Con su última iniciativa, ahora pretende adjudicar el odio a sus oponentes, por medio del «efecto espejo».
Con todo ello, afirmó Pedro J., Sánchez pretende «llevar el debate político a un terreno de guerra civil, ajeno a la España constitucional«.
España disfruta el período más largo de libertades en su historia gracias a los consensos y valores compartidos establecidos durante la Transición, basados en la «unidad e identidad de la nación» española, indicó el periodista.
Estos consensos se quebraron cuando, tras perder en las elecciones del 23J, Sánchez decidió continuar gobernando con el apoyo del «partido heredero del movimiento terrorista que asesinó a más de 800 españoles, y de los dos partidos que impulsaron el intento de golpe de Estado en 2017 para la secesión de Cataluña».
Además, recordó, «negociando la investidura con una amnistía que él había negado por considerarla inconstitucional».
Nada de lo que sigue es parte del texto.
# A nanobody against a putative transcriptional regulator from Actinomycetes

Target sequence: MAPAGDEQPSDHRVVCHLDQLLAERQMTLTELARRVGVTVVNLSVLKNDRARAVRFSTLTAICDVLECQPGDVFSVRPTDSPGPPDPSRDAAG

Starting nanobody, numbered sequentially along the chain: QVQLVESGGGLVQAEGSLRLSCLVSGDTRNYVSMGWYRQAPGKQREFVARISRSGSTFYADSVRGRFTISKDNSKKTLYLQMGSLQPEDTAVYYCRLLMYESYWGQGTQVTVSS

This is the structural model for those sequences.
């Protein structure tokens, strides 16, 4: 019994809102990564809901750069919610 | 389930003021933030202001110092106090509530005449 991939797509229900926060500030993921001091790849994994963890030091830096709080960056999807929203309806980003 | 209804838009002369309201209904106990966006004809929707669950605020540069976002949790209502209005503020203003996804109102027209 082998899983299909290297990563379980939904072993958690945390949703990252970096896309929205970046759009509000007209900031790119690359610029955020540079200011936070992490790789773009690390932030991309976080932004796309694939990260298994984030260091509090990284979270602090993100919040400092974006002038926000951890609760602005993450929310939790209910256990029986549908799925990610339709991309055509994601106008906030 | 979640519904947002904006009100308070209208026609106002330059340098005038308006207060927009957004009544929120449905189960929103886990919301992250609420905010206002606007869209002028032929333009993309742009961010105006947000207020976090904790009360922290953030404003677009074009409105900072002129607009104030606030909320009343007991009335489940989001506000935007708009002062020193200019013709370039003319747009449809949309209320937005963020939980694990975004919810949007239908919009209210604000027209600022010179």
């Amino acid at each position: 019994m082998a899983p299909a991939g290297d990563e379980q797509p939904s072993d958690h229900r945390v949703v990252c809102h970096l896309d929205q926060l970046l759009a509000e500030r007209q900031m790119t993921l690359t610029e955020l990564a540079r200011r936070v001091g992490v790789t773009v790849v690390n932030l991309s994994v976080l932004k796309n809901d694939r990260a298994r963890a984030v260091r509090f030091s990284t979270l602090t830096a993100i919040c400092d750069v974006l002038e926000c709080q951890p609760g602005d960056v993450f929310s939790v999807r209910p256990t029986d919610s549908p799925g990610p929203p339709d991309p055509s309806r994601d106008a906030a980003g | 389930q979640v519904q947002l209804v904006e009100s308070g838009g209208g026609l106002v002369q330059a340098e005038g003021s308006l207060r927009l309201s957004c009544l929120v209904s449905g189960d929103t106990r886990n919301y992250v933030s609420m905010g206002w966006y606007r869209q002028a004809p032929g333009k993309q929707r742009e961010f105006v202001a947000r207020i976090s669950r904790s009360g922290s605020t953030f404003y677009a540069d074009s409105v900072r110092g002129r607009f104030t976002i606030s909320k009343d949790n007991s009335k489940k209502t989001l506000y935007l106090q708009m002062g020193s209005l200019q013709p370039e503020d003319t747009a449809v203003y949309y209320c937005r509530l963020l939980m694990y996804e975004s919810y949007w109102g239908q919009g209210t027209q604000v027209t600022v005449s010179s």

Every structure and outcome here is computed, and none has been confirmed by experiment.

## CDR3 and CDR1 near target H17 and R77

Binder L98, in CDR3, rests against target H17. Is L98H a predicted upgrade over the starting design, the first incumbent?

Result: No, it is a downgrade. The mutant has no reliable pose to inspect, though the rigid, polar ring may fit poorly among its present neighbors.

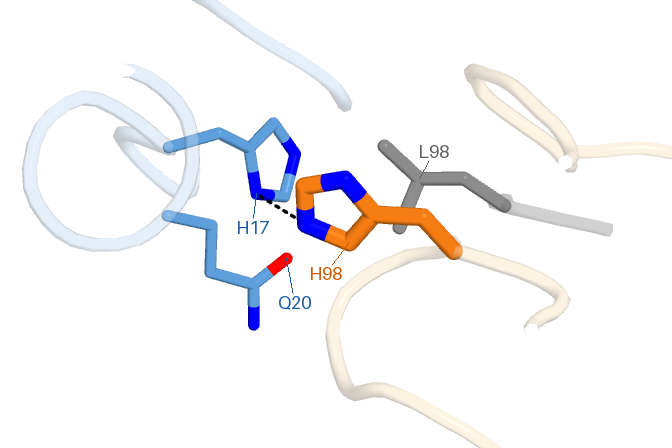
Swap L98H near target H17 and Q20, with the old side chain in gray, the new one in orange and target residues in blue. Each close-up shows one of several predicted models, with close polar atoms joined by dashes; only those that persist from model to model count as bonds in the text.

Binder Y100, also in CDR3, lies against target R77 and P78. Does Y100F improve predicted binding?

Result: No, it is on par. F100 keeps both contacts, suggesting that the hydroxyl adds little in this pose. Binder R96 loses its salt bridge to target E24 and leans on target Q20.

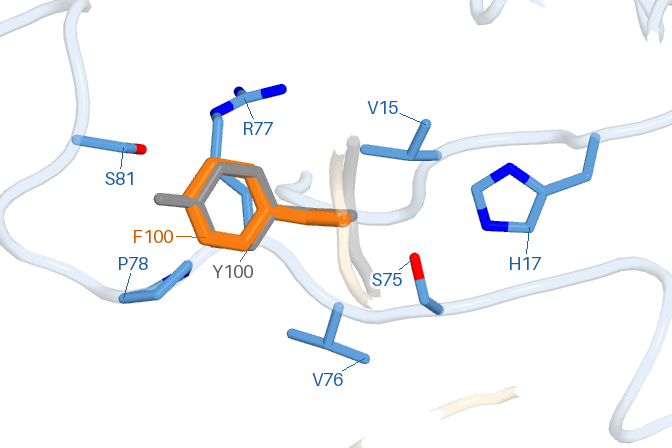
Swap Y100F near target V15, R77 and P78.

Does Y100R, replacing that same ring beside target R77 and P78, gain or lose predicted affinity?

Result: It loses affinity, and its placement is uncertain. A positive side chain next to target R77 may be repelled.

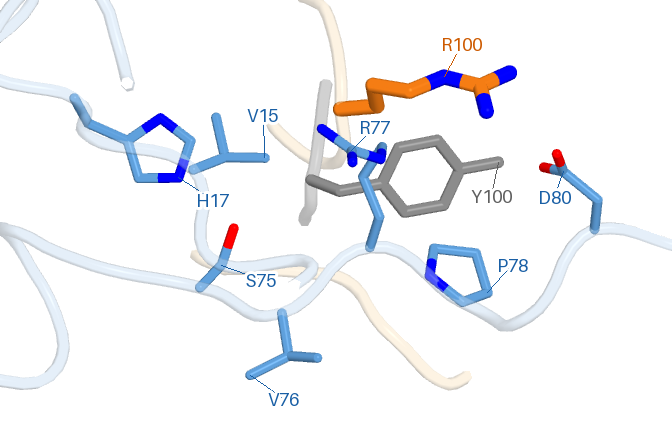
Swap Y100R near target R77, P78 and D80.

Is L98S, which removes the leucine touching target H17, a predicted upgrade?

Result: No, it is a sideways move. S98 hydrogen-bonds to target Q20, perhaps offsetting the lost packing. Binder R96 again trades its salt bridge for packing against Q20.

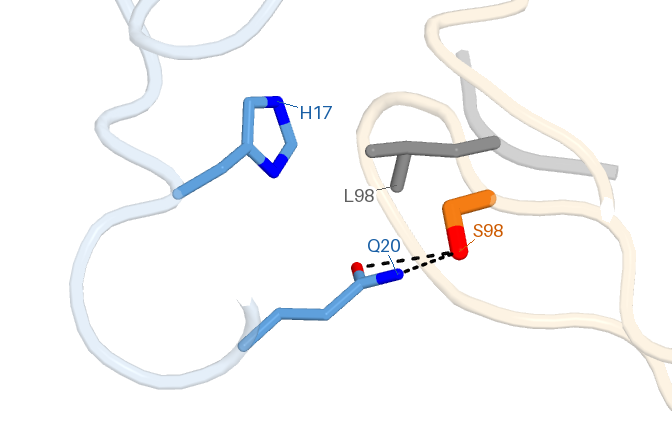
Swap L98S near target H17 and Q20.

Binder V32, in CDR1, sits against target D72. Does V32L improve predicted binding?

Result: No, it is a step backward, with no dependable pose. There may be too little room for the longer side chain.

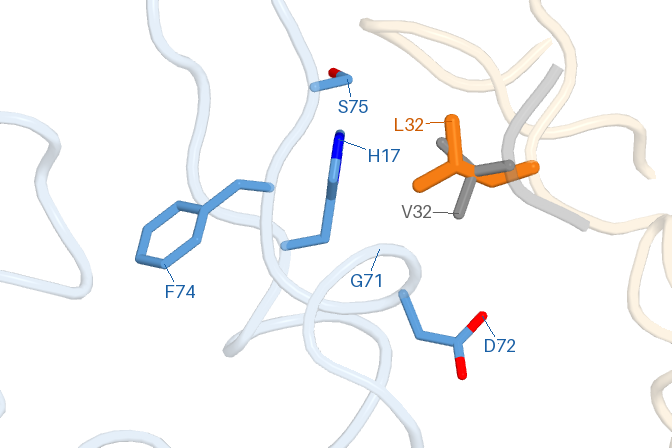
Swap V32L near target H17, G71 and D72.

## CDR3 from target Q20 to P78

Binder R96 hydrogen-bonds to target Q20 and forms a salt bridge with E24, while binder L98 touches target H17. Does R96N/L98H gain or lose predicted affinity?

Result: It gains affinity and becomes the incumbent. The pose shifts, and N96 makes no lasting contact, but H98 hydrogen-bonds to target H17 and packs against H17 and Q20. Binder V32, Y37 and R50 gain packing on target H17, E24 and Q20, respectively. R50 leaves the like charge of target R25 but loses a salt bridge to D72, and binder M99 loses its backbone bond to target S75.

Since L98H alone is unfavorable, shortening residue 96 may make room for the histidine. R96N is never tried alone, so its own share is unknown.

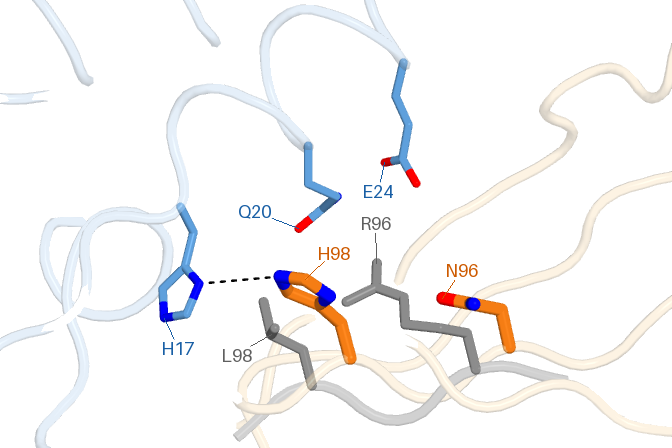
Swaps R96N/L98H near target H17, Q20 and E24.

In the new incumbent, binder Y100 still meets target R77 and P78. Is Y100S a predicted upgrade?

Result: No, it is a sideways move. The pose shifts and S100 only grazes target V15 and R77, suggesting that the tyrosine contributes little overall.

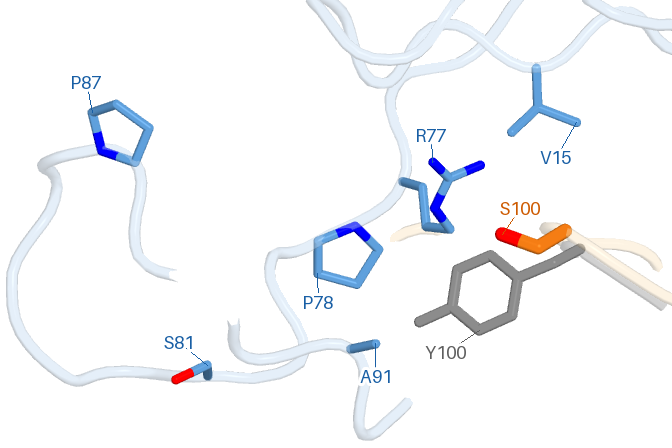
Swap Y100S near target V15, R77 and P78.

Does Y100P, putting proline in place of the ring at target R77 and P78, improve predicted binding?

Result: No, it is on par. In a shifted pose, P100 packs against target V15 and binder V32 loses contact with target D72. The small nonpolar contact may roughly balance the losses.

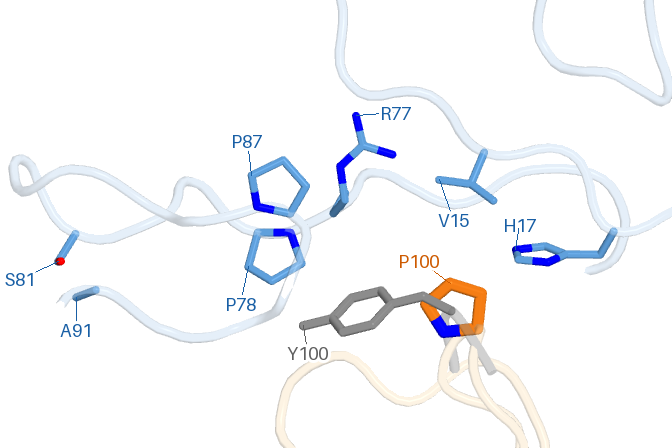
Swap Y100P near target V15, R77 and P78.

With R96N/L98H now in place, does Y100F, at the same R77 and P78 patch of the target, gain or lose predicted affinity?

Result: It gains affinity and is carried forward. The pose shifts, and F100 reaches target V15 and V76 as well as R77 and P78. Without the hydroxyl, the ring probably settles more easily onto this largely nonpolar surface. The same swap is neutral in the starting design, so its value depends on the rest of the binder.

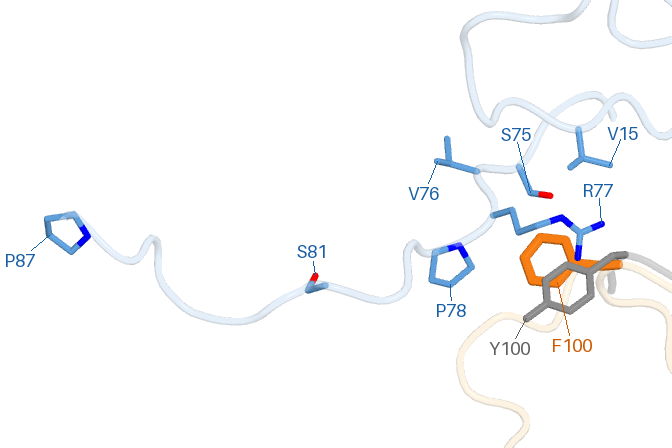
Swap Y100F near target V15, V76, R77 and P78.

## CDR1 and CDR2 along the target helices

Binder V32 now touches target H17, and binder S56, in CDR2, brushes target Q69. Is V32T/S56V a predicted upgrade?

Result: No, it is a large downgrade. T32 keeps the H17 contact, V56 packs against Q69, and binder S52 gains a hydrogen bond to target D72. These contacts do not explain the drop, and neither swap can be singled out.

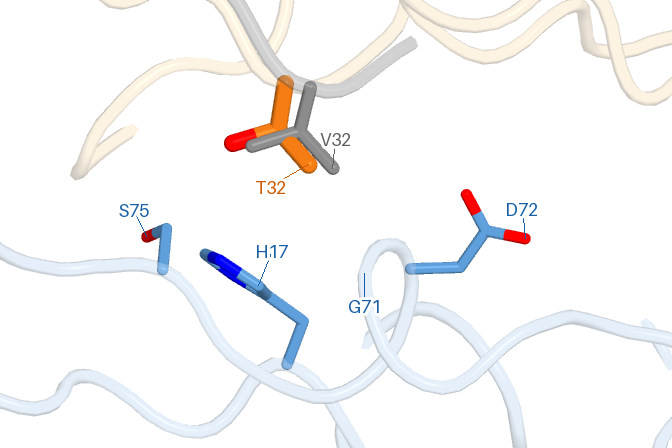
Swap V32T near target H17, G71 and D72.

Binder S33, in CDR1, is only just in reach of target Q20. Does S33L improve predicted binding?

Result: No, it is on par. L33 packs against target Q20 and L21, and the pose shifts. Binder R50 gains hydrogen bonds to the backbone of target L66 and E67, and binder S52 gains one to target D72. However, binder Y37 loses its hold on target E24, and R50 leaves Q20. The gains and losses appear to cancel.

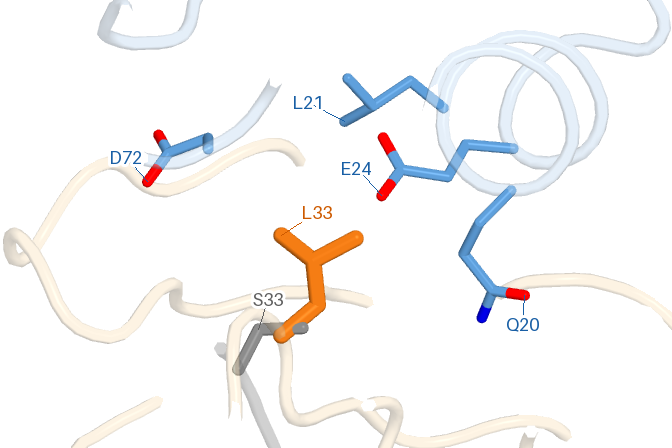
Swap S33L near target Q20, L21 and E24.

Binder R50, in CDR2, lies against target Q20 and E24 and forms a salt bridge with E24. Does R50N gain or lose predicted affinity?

Ahora, Sánchez intenta mantenerse en el poder mediante una insólita «concentración de poder real en la Moncloa», tras haber tomado control sobre organismos como el CIS o el Banco de España, y con RTVE transformada en una «máquina de guerra«, donde lo menos sesgado y sectario son los informativos.
A juicio de Pedro J., el presidente Pedro Sánchez «pretende sustituir el debate democrático basado en el control del poder», con un sistema de contrapesos, por la repetición del Duelo a garrotazos de Goya.